Q. How does SiteSpect define a visit? How do you differentiate between visits and sessions, and how do you define page views?

A. Visits and sessions essentially measure the same thing. A visit and session is defined as one continuous site visit, regardless of the number of page views, requests, or impressions. As long as the user is active, the session can last any amount of time. After 30 minutes of inactivity the visit and session times out. You can create custom page view metrics in SiteSpect, allowing you to define a page view however you wish, for example using URL, page source, or content=html.

Q. Does SiteSpect use a Bayesian or Frequentist approach?

A. Natively, SiteSpect uses a Frequentist approach in its analytics and reporting, but customers can export raw data from SiteSpect and use any approach they wish with their stats tool of choice.

Q. Is it possible to set incoming cookies’ value to empty using a campaign or site variation?

A. Yes, an origin campaign can set a cookie value to empty.

Q. How does SiteSpect quantify their revenue impact for the customer? For example, can you determine the amount of additional revenue a campaign generated, and how would you do it?

A. There are many ways to quantify the revenue impact of a SiteSpect campaign. You can measure the revenue at checkout and compare the variation to the control, or you can quantify risk avoidance if you see sales drop off in one variation. For most clients we implement a series of metrics triggered on different URL and page content to capture conversion and revenue, and use report segmenting to identify winners and quantify revenue impact.

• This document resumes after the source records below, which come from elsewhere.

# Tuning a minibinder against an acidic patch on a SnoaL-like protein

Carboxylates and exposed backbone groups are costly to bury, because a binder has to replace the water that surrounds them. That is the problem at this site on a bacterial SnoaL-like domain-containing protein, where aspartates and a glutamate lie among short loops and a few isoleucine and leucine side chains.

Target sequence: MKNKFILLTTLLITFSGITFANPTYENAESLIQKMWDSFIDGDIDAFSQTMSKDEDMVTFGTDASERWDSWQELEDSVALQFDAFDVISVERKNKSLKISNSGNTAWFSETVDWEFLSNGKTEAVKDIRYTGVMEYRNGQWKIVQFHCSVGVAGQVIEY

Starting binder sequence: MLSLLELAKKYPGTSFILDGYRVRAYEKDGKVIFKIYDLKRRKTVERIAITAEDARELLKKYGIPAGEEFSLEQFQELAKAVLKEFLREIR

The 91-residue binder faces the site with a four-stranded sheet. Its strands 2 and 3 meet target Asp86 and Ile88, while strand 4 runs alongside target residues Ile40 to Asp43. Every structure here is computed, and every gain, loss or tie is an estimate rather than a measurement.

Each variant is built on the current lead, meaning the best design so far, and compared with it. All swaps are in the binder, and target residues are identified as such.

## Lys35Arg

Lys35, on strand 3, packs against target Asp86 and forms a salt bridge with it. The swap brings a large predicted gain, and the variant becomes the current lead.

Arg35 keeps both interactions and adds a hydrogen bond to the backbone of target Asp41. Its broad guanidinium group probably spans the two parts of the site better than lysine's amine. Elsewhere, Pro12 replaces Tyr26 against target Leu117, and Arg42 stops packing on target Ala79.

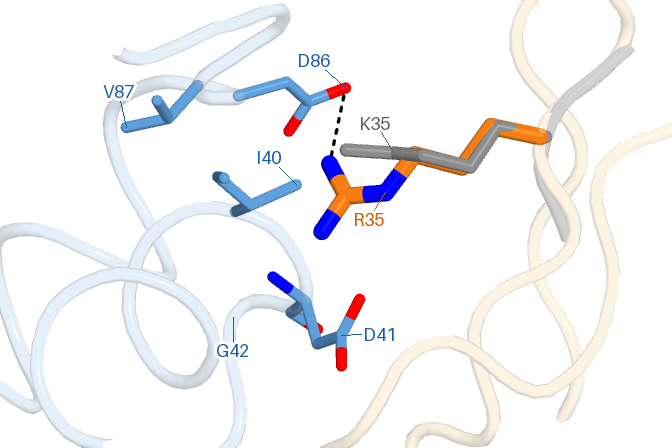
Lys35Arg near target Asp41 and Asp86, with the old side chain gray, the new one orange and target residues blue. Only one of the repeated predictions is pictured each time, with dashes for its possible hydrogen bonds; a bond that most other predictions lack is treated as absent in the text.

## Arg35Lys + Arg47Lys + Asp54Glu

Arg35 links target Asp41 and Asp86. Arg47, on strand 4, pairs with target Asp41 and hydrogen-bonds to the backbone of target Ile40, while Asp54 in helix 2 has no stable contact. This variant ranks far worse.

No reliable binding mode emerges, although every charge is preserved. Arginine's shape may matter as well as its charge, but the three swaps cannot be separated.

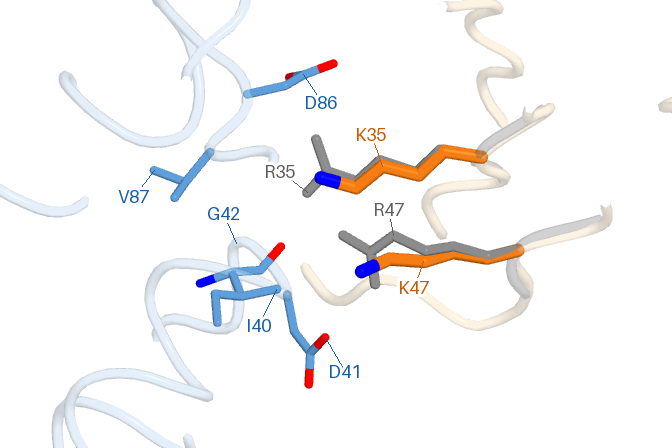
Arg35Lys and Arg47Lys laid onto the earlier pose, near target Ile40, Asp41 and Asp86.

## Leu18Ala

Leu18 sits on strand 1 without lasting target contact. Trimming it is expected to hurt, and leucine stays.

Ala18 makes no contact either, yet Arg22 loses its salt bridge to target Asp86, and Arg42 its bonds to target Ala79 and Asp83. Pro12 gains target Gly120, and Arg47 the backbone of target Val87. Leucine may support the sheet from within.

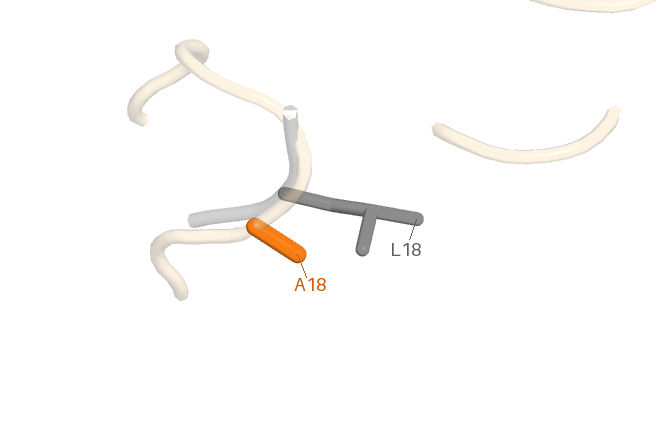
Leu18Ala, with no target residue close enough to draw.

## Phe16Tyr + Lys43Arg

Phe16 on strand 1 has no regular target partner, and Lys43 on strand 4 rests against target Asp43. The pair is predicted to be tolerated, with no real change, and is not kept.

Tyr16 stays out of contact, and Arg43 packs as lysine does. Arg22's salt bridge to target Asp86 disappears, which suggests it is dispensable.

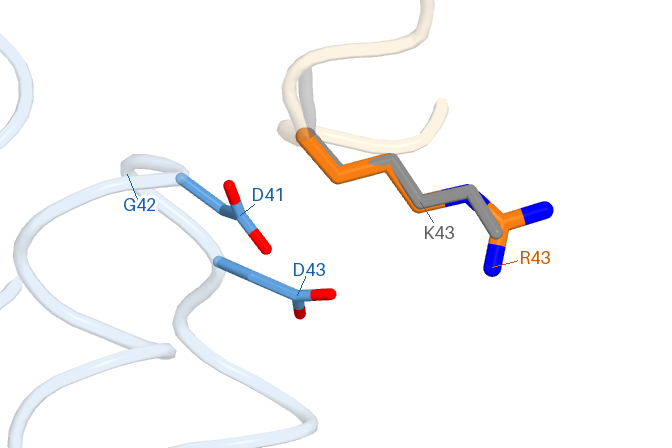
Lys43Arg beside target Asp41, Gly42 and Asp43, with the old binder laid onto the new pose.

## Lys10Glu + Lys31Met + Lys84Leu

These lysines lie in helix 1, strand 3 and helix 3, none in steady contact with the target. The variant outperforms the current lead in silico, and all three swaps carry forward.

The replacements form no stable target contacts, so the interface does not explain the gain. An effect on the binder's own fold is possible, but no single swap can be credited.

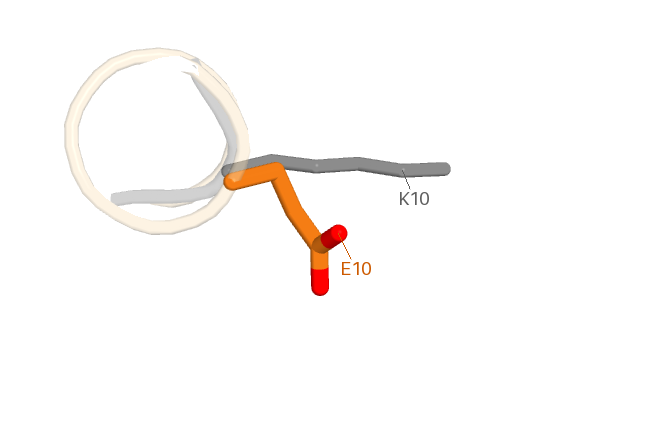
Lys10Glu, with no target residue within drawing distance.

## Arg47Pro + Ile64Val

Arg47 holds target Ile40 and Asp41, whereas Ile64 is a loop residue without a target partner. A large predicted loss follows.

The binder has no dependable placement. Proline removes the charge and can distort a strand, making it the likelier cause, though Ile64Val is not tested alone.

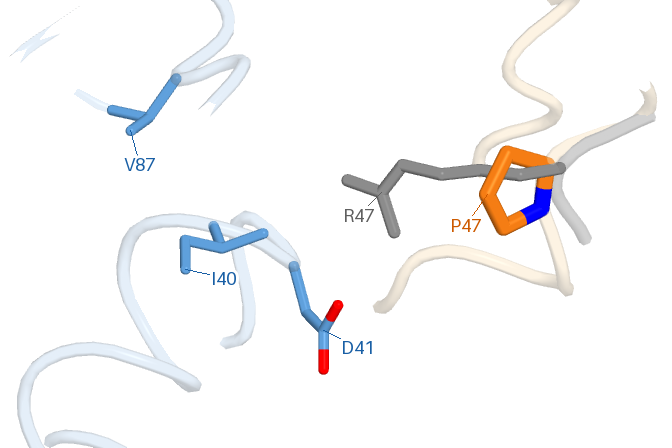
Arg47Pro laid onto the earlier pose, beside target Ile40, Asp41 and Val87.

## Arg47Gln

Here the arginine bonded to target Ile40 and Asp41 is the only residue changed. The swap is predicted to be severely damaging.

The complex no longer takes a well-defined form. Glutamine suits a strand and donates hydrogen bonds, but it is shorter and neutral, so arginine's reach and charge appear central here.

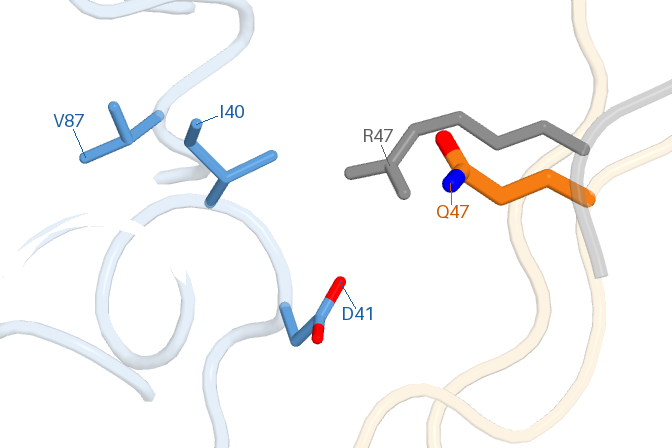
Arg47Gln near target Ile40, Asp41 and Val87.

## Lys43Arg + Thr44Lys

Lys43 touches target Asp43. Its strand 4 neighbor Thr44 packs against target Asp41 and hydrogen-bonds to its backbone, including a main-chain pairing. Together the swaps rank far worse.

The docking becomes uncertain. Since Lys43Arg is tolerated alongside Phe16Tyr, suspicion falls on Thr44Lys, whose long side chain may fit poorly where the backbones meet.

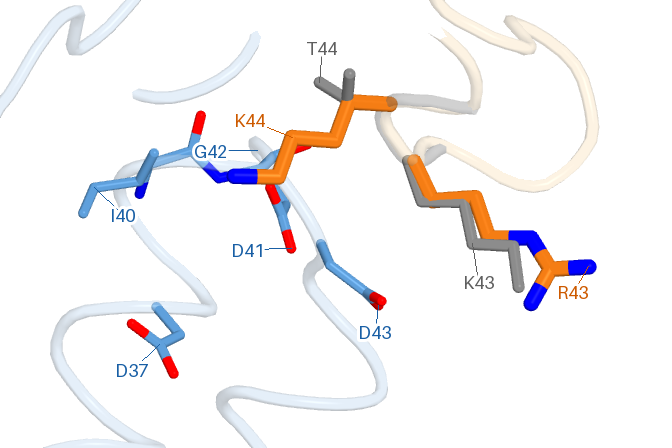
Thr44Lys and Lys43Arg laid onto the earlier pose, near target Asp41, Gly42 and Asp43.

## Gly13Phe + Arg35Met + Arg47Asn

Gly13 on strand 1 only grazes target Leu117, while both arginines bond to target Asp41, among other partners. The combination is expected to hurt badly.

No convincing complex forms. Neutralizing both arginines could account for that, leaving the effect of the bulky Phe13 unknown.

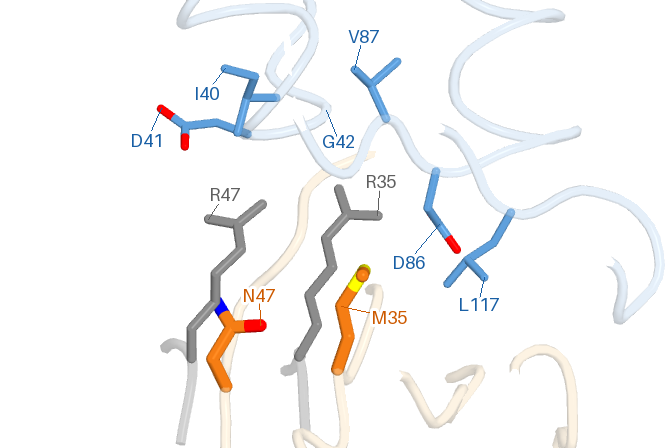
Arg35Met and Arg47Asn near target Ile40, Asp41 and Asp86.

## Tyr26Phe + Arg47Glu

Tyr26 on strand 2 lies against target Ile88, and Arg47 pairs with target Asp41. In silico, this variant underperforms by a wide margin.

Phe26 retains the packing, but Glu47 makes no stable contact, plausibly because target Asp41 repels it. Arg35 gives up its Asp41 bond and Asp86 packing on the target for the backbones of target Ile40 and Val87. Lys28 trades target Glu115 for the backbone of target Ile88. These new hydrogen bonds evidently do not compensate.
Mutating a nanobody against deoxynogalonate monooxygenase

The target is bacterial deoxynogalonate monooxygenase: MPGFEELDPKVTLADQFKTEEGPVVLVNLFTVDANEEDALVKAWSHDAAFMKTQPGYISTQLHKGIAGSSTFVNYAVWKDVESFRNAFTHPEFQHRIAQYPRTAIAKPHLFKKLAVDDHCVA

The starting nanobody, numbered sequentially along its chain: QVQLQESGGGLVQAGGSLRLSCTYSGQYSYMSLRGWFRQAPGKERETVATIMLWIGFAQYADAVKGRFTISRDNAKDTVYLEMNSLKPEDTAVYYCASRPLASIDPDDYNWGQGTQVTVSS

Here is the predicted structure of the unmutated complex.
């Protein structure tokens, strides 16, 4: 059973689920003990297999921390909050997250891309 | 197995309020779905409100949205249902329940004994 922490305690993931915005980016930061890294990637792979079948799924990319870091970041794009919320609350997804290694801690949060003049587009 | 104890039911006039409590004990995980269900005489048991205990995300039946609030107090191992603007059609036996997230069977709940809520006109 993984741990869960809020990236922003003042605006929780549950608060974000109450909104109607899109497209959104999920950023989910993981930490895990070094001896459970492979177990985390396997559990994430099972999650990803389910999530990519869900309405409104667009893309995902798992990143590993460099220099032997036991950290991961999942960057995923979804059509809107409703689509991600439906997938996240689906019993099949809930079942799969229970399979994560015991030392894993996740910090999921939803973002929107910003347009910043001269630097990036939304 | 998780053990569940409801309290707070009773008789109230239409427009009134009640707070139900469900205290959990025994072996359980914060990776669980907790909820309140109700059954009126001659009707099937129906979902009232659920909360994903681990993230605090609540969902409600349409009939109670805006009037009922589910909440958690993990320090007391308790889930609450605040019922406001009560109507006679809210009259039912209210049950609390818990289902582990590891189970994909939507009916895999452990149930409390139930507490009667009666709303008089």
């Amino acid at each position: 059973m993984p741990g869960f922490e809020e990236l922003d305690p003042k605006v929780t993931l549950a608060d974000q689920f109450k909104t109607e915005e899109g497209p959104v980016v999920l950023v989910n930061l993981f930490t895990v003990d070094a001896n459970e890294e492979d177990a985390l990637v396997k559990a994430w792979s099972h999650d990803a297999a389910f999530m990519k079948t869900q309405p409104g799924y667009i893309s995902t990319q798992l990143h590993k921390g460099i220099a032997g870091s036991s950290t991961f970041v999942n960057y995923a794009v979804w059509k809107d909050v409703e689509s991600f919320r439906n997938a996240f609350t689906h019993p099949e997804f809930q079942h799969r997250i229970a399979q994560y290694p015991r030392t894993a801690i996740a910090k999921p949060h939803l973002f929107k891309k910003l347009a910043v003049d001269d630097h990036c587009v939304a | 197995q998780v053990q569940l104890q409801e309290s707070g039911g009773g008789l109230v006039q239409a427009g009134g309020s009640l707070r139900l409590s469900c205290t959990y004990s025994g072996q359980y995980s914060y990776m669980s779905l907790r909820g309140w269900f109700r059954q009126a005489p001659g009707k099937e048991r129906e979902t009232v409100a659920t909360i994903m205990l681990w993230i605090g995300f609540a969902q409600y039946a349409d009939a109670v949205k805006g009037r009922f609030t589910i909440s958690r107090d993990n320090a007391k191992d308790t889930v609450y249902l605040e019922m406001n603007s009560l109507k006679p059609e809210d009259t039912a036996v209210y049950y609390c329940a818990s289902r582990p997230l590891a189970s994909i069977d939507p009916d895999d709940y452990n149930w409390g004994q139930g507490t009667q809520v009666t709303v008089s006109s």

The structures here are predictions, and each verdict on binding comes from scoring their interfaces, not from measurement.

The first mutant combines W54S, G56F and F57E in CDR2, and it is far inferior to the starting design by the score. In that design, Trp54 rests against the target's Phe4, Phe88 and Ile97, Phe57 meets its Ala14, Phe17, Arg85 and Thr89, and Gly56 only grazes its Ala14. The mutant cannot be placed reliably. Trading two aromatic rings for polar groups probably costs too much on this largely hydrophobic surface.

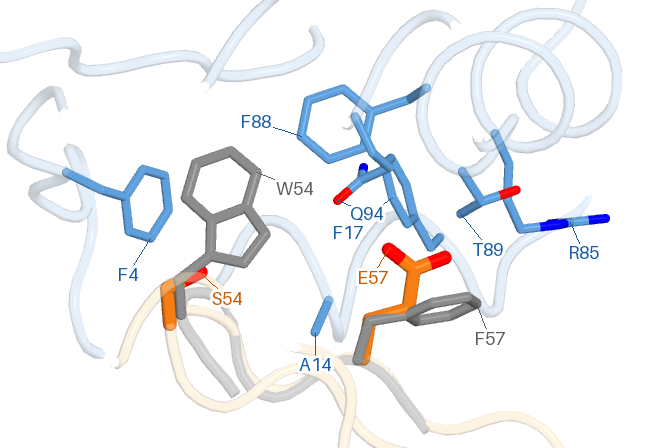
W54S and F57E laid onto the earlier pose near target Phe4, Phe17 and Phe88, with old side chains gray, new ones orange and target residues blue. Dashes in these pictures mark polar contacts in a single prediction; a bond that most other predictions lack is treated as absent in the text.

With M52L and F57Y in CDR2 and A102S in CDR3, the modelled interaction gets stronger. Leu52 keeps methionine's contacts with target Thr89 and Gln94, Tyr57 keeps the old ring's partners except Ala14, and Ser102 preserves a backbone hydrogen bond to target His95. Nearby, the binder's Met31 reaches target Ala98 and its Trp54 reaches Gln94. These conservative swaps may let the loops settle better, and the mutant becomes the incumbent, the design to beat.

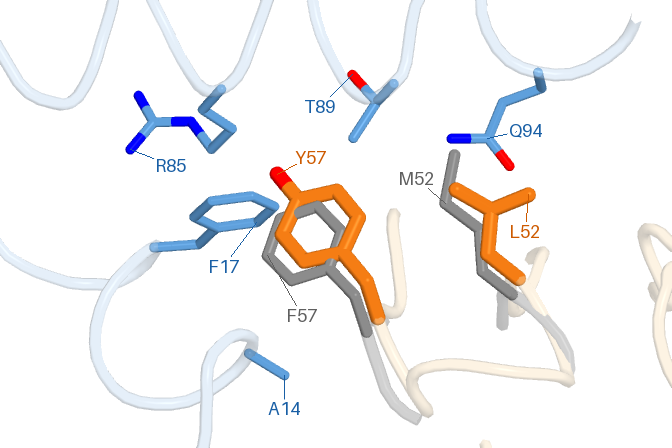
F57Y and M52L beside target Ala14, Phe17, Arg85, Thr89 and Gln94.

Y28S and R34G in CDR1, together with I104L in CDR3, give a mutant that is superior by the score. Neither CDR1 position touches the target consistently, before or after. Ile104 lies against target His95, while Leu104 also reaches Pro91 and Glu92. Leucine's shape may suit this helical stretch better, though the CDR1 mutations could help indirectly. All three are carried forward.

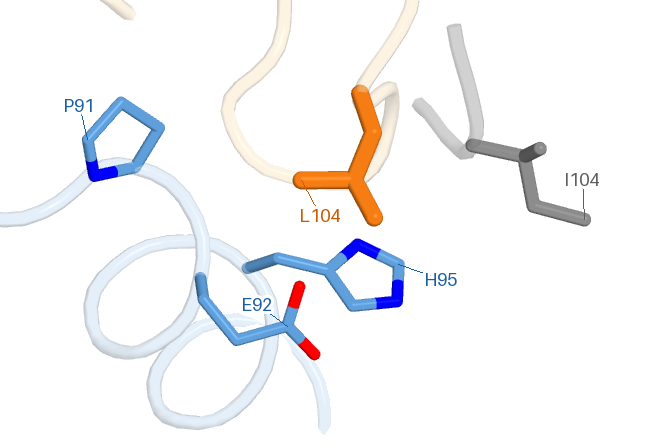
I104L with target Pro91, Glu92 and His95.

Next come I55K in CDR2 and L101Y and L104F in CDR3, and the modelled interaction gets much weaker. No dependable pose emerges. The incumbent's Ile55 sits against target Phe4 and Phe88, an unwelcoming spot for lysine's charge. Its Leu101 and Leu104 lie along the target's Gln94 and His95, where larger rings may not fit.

Q. Do clients ever do “operational tests,” where they will benchmark how long a UI / UX test will take to build internally versus externally?

A. Yes, several SiteSpect customers have done this. In these assessments the outcome was that StieSpect’s team could build the test either as quickly or quicker, and that they would get to the test sooner than an internal dev team would.

Q. What are some examples of tests you might run using Visual Editor to impact conversion rate?

A. The options are endless. You can use the Visual Editor to insert messaging that instills confidence, security, and trust near Add to Cart or Purchase buttons, you can change your Calls to Action, or introduce new or different featured items. For more ideas, you can browse our blogs and use cases.

Q. Will we need to keep up with the latest APIs, or is there a backwards capability guarantee that existing APIs will still be maintained despite any updates?

A. As a company we try to avoid breaking changes in both our admin and engine APIs. In the rare case a breaking change is introduced, there will be an advanced warning of at least 6 months.

Q. How do you set a custom variable using the Engine API?

A. You can set a custom variable with Engine API the same way as you would a standard metric, but the “CustomCaptureValue” would include the string / custom variable.

Q. Does SiteSpect work with my CDN?

A. Yes, SiteSpect works with all CDNs, including Akamai, Cloudflare, Fastly, StackPath, Amazon CloudFront, Microsoft Azure. We can integrate with whichever CDN you use.

Q. What are some low-cost heat mapping or recording tools that are popular with SiteSpect customers?

A. Many clients use HotJar and Crazy Egg along with SiteSpect. These tools are usually priced per page view.

Q. Do any customers do any type of weather integration?

A. Yes, we can integrate this as part of a professional service engagement. We do find some clients wish to use weather applications tied to state or zip codes and target those areas with different types of outerwear products during very specific weather conditions. Clients can also execute weather integration using the Admin API.